EXERCISE GOAL:
Reproduce, exactly and in full, only the lines below from the one containing "All structures and" through the one containing "Prediction: Computed affinity rises, and".

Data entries

◆ ◆ ◆ ◆ ◆ ◆ ◆

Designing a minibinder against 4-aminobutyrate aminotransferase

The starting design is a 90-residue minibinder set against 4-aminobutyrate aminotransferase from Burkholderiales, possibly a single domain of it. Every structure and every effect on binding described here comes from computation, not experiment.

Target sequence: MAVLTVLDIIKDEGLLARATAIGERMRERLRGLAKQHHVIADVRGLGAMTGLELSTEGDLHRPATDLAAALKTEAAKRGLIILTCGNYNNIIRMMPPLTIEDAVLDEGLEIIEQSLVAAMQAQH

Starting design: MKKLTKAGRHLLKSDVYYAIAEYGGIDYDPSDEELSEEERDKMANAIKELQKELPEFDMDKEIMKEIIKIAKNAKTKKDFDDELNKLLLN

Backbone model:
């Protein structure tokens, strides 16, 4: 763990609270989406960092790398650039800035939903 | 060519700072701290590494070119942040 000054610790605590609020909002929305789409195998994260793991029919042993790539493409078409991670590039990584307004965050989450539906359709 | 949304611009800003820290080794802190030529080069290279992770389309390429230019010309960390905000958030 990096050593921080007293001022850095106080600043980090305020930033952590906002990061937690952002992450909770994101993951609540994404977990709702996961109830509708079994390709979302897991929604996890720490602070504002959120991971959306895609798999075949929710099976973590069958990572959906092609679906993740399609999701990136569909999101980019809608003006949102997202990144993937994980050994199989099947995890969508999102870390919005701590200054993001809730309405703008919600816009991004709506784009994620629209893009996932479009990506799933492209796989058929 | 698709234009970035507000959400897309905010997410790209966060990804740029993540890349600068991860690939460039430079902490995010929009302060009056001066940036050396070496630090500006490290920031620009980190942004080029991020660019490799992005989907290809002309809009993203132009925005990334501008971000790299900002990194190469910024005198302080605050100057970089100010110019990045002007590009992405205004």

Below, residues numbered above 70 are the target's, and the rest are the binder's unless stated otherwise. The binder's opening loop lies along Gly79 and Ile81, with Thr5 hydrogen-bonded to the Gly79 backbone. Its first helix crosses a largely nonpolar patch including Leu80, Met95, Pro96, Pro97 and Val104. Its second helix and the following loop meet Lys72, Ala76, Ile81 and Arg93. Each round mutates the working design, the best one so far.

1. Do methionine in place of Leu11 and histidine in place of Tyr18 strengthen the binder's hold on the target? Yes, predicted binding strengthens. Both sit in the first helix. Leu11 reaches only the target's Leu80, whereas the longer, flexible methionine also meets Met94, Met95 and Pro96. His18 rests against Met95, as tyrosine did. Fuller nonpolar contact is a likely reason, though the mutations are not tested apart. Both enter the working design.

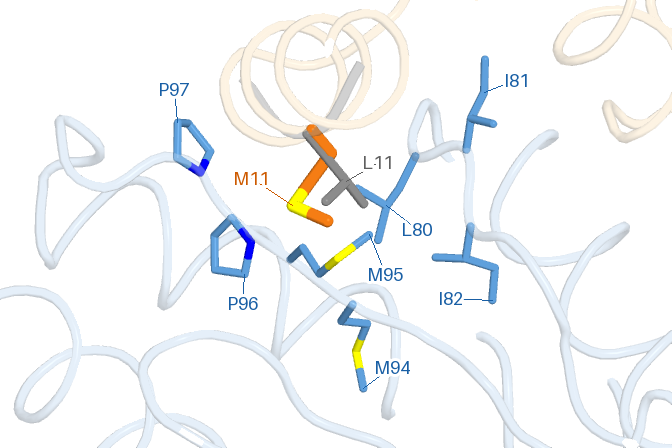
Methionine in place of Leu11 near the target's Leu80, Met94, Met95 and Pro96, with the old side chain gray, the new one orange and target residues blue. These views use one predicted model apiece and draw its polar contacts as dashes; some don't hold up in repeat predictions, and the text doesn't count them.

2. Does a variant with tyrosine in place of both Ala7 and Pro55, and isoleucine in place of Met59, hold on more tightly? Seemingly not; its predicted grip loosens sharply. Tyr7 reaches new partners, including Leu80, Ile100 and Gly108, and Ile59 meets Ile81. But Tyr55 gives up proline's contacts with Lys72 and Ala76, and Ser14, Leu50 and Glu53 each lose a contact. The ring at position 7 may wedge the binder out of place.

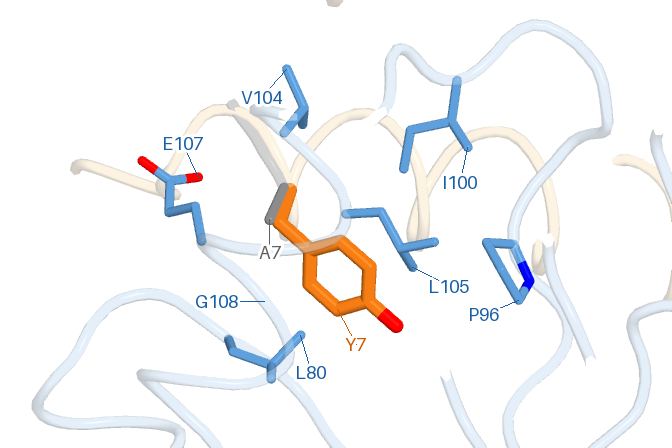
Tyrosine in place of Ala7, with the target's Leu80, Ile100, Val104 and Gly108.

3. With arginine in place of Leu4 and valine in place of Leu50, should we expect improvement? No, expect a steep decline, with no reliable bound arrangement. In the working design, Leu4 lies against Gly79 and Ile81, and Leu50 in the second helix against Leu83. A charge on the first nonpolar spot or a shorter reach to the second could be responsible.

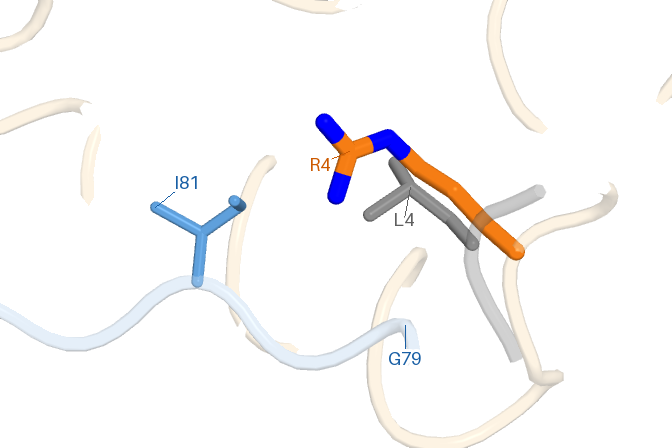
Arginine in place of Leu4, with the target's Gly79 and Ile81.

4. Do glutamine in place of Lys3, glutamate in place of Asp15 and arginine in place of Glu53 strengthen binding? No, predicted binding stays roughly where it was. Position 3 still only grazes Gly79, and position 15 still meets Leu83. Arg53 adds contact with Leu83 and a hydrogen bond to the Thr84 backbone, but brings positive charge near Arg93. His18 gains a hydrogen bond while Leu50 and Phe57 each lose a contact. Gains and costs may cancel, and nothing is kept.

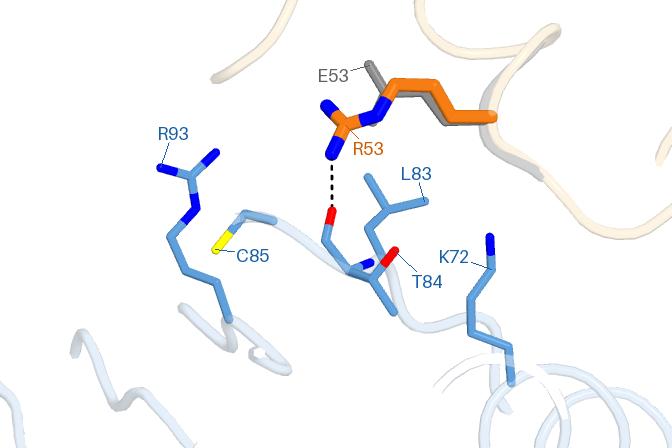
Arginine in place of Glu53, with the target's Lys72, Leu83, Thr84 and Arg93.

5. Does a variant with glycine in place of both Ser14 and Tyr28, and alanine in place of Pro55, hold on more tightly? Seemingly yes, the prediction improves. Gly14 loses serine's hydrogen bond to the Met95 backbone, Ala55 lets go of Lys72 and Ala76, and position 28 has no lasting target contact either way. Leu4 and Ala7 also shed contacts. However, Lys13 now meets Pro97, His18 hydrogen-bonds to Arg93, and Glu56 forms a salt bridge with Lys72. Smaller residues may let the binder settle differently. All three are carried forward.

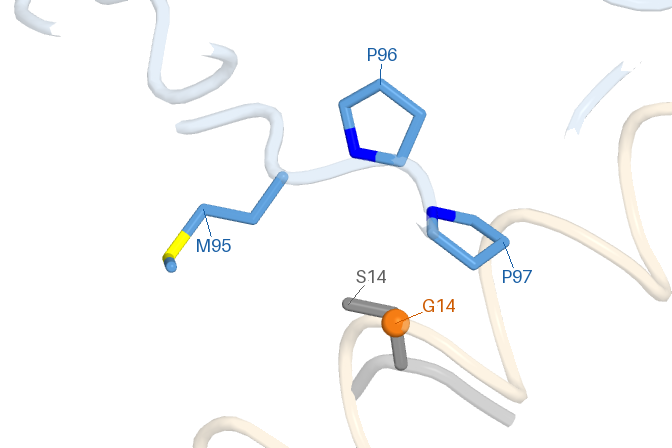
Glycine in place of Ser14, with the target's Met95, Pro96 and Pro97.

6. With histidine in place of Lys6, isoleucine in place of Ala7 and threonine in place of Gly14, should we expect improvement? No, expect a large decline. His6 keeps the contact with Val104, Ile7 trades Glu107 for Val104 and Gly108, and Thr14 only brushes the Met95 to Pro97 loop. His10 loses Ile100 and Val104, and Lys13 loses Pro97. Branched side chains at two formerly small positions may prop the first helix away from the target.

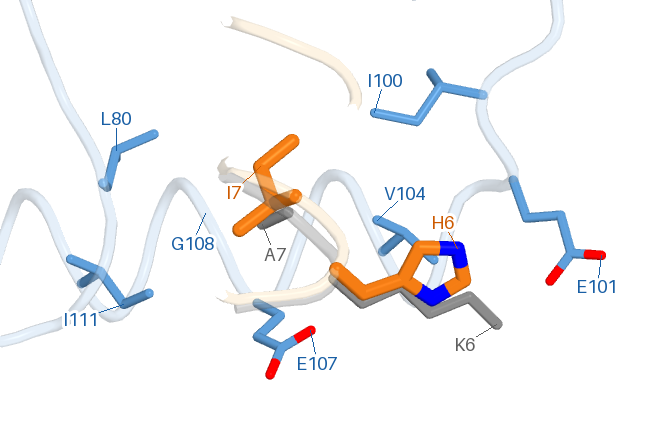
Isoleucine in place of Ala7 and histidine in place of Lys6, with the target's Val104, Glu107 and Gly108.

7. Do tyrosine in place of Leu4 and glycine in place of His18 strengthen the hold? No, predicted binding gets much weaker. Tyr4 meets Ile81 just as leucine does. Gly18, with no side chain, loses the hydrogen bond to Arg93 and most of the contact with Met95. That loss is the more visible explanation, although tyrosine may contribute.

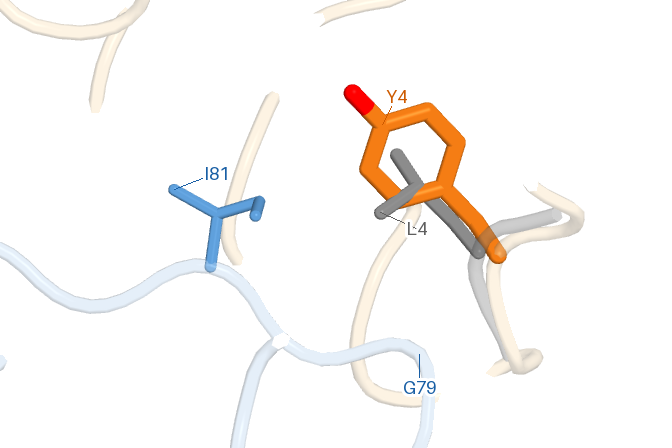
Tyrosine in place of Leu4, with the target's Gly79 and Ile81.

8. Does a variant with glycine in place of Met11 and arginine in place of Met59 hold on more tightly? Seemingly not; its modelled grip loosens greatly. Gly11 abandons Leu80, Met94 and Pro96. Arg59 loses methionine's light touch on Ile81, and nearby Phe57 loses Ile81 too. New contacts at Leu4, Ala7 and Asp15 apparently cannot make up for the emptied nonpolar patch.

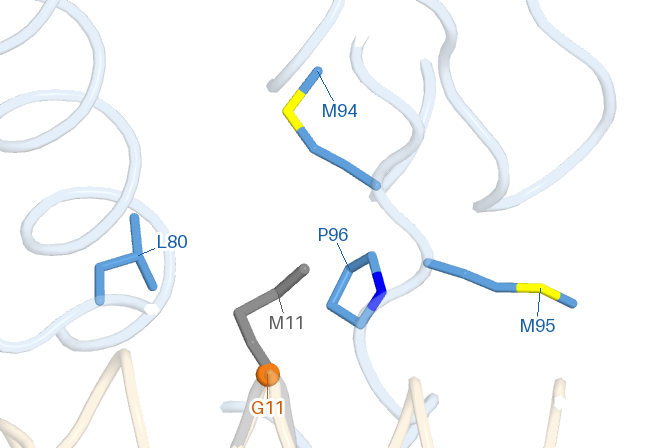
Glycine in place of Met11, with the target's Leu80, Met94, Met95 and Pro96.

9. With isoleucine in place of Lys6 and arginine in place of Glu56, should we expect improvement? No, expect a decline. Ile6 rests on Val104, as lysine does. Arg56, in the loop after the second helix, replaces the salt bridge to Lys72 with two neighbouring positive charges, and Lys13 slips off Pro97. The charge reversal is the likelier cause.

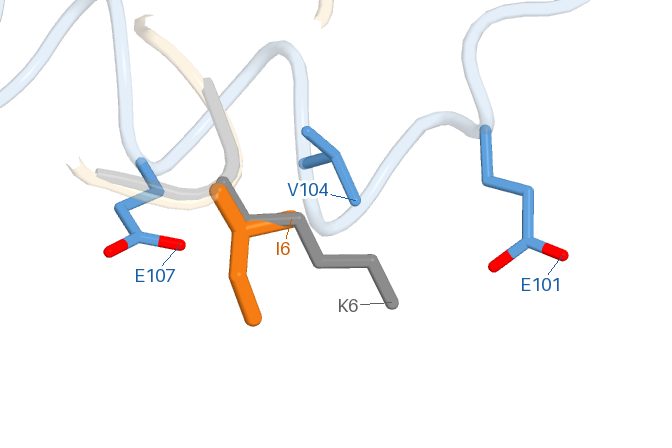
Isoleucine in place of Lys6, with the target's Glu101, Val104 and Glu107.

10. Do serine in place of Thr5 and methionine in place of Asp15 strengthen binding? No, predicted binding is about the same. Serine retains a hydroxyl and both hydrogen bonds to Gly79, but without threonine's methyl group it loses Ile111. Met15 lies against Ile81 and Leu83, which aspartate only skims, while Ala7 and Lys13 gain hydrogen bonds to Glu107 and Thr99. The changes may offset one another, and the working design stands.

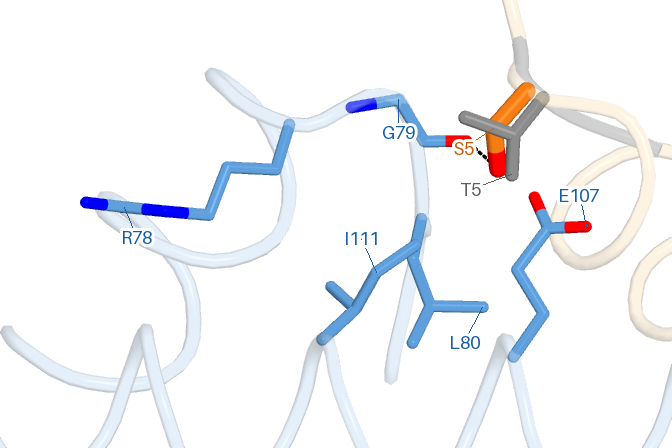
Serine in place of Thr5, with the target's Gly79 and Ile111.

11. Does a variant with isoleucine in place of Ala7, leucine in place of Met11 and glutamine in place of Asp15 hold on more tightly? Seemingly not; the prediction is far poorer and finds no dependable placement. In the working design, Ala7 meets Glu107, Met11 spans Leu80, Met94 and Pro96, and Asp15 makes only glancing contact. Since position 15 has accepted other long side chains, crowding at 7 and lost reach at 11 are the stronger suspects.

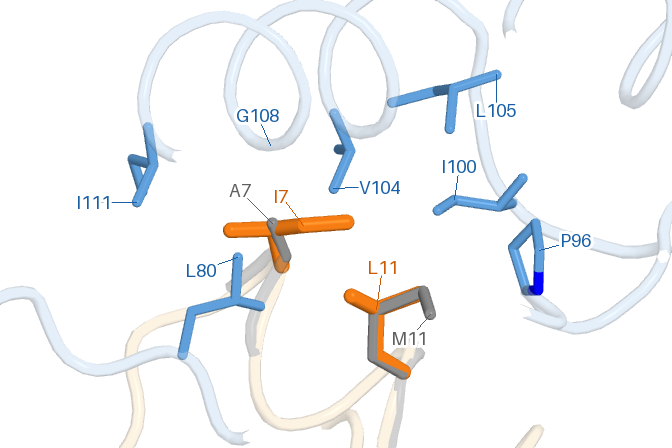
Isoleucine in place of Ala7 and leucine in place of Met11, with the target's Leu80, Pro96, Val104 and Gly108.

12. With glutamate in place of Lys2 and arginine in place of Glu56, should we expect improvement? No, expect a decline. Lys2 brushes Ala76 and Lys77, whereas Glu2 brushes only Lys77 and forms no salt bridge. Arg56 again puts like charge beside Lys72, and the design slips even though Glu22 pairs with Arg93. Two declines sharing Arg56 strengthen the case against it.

◆ ◆ ◆ ◆ ◆ ◆ ◆

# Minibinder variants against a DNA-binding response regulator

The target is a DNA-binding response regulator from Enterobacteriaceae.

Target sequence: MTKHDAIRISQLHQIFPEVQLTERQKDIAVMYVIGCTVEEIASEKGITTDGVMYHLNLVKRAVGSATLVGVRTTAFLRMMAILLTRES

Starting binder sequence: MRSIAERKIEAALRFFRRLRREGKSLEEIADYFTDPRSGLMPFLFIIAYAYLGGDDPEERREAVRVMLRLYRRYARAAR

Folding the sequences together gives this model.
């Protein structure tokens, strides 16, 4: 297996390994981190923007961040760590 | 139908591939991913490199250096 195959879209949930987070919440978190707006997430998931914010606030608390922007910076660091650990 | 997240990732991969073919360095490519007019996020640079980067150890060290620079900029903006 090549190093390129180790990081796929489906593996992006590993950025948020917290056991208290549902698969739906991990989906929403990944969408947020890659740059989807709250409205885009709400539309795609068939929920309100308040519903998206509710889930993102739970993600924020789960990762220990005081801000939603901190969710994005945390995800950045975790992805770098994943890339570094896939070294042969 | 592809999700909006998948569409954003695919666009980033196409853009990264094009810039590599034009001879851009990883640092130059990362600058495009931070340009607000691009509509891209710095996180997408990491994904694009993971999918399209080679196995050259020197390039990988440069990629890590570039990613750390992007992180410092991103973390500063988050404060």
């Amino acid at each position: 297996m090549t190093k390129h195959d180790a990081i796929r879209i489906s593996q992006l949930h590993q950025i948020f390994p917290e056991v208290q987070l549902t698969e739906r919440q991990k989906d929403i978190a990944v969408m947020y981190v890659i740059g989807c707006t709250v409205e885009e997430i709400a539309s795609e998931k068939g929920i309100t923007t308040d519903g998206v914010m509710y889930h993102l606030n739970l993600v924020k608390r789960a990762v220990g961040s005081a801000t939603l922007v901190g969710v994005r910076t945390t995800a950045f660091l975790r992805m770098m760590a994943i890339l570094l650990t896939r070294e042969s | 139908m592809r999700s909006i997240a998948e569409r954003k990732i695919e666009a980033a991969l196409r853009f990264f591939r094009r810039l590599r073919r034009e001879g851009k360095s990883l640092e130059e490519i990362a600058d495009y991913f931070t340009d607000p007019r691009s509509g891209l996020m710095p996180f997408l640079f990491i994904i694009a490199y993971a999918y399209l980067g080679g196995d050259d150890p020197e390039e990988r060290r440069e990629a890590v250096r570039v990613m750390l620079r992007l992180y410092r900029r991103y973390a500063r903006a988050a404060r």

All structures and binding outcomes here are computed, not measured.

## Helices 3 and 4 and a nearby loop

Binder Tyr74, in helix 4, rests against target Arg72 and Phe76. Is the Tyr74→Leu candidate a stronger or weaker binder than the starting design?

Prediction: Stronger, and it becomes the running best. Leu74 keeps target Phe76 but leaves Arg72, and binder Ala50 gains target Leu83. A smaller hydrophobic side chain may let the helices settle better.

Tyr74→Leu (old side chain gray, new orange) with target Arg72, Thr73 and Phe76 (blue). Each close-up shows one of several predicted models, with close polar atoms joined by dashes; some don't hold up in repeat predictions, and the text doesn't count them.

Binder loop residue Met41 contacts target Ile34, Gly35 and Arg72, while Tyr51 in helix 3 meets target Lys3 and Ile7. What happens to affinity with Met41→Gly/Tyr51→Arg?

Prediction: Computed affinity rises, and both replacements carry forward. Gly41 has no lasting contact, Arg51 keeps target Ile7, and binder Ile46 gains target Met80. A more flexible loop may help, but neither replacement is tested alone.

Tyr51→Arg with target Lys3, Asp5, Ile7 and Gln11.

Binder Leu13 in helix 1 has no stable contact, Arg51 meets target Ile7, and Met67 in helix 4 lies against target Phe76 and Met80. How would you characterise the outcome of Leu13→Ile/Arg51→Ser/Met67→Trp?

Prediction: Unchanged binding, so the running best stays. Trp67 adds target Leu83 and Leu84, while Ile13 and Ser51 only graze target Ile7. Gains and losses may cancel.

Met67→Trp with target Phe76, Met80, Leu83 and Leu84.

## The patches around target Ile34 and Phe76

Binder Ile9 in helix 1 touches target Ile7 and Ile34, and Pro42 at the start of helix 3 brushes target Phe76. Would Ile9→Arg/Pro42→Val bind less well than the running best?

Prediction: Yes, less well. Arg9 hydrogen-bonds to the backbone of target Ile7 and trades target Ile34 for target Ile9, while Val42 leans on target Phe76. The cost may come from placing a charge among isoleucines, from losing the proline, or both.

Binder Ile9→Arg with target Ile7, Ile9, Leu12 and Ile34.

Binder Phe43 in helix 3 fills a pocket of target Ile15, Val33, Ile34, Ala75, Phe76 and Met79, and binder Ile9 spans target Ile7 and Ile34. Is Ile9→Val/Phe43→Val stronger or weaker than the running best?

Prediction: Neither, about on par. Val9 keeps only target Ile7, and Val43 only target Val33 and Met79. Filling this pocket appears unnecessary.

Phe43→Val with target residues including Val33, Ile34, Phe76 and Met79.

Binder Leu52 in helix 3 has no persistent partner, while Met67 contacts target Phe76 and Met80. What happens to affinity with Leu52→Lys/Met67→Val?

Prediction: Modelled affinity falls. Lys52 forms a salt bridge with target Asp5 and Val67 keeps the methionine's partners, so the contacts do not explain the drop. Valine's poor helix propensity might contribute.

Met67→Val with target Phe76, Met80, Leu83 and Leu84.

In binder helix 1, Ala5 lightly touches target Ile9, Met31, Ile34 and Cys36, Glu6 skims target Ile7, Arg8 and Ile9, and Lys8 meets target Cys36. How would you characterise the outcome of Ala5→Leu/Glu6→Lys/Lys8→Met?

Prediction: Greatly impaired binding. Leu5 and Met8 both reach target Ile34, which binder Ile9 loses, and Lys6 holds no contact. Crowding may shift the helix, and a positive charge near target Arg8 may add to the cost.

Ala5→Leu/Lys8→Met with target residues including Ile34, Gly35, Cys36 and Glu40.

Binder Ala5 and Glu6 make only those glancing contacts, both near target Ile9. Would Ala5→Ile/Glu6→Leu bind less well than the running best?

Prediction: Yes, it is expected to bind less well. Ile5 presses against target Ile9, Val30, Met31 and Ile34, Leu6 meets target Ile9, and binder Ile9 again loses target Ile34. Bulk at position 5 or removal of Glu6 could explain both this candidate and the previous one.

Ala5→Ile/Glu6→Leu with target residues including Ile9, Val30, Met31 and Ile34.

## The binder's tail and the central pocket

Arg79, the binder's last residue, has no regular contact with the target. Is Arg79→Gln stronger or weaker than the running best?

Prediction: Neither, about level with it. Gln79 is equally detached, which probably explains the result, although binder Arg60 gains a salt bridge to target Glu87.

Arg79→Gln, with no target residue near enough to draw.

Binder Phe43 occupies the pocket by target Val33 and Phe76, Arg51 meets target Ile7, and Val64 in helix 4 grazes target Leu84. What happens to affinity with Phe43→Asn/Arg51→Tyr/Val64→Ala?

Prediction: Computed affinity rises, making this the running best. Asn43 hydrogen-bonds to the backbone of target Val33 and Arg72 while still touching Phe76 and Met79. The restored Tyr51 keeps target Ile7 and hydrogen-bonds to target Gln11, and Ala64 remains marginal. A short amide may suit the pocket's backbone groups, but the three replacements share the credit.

◆ ◆ ◆ ◆ ◆ ◆ ◆

TASK ANSWER:
All structures and binding outcomes here are computed, not measured.

## Helices 3 and 4 and a nearby loop

Binder Tyr74, in helix 4, rests against target Arg72 and Phe76. Is the Tyr74→Leu candidate a stronger or weaker binder than the starting design?

Prediction: Stronger, and it becomes the running best. Leu74 keeps target Phe76 but leaves Arg72, and binder Ala50 gains target Leu83. A smaller hydrophobic side chain may let the helices settle better.

Tyr74→Leu (old side chain gray, new orange) with target Arg72, Thr73 and Phe76 (blue). Each close-up shows one of several predicted models, with close polar atoms joined by dashes; some don't hold up in repeat predictions, and the text doesn't count them.

Binder loop residue Met41 contacts target Ile34, Gly35 and Arg72, while Tyr51 in helix 3 meets target Lys3 and Ile7. What happens to affinity with Met41→Gly/Tyr51→Arg?

Prediction: Computed affinity rises, and both replacements carry forward. Gly41 has no lasting contact, Arg51 keeps target Ile7, and binder Ile46 gains target Met80. A more flexible loop may help, but neither replacement is tested alone.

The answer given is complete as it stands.